**Exercise:** Establish how many lines below contain the string "acid". Respond with that number alone.

**Stored data:**
• • • • •

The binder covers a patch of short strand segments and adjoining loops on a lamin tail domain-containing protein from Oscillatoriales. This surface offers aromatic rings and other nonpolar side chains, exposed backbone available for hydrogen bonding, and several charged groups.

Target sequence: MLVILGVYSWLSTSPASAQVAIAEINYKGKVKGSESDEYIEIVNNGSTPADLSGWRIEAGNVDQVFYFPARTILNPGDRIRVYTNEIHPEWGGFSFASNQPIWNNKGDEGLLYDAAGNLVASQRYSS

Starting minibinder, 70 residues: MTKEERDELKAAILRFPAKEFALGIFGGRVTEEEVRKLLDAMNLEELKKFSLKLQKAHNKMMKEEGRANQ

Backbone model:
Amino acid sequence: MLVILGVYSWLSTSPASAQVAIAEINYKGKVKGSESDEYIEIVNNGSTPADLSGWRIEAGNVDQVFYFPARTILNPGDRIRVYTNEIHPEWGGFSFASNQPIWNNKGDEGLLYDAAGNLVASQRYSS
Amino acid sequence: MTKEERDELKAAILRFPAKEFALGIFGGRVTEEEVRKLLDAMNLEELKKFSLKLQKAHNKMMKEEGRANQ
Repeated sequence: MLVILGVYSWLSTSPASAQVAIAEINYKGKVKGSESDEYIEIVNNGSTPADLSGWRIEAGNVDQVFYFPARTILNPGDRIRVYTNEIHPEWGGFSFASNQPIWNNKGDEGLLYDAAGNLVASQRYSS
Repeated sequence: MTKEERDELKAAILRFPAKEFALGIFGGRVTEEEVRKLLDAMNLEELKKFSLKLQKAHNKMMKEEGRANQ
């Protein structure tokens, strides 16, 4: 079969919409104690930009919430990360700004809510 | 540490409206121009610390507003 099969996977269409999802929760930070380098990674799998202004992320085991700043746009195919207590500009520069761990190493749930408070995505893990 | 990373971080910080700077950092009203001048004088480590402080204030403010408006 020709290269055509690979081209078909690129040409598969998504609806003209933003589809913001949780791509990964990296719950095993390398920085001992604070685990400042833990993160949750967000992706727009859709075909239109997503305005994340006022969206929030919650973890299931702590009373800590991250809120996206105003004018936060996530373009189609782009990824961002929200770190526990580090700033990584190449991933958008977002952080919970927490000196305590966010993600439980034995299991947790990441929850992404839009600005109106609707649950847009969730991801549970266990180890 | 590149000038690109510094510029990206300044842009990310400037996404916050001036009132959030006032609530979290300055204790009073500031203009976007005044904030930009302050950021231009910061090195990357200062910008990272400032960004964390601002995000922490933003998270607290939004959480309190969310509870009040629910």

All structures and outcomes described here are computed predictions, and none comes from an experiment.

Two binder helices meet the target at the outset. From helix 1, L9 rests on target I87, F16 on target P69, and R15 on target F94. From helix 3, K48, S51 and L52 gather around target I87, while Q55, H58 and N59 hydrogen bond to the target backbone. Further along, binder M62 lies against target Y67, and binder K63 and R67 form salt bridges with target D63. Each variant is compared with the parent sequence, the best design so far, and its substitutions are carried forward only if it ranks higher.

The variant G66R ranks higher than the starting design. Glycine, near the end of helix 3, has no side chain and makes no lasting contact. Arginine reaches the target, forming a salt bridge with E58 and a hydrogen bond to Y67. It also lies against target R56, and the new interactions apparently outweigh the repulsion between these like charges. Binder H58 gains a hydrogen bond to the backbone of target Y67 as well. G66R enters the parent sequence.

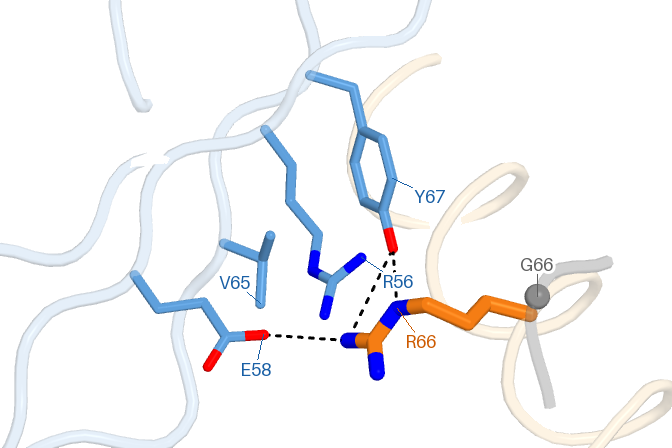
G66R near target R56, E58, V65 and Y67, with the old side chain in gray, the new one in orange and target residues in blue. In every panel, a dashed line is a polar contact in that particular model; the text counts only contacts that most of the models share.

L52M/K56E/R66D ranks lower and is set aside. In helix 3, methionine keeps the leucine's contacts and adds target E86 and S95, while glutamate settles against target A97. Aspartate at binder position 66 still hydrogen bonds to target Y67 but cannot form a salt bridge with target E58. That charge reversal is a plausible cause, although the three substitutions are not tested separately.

• • • • •

**Expected output:** 2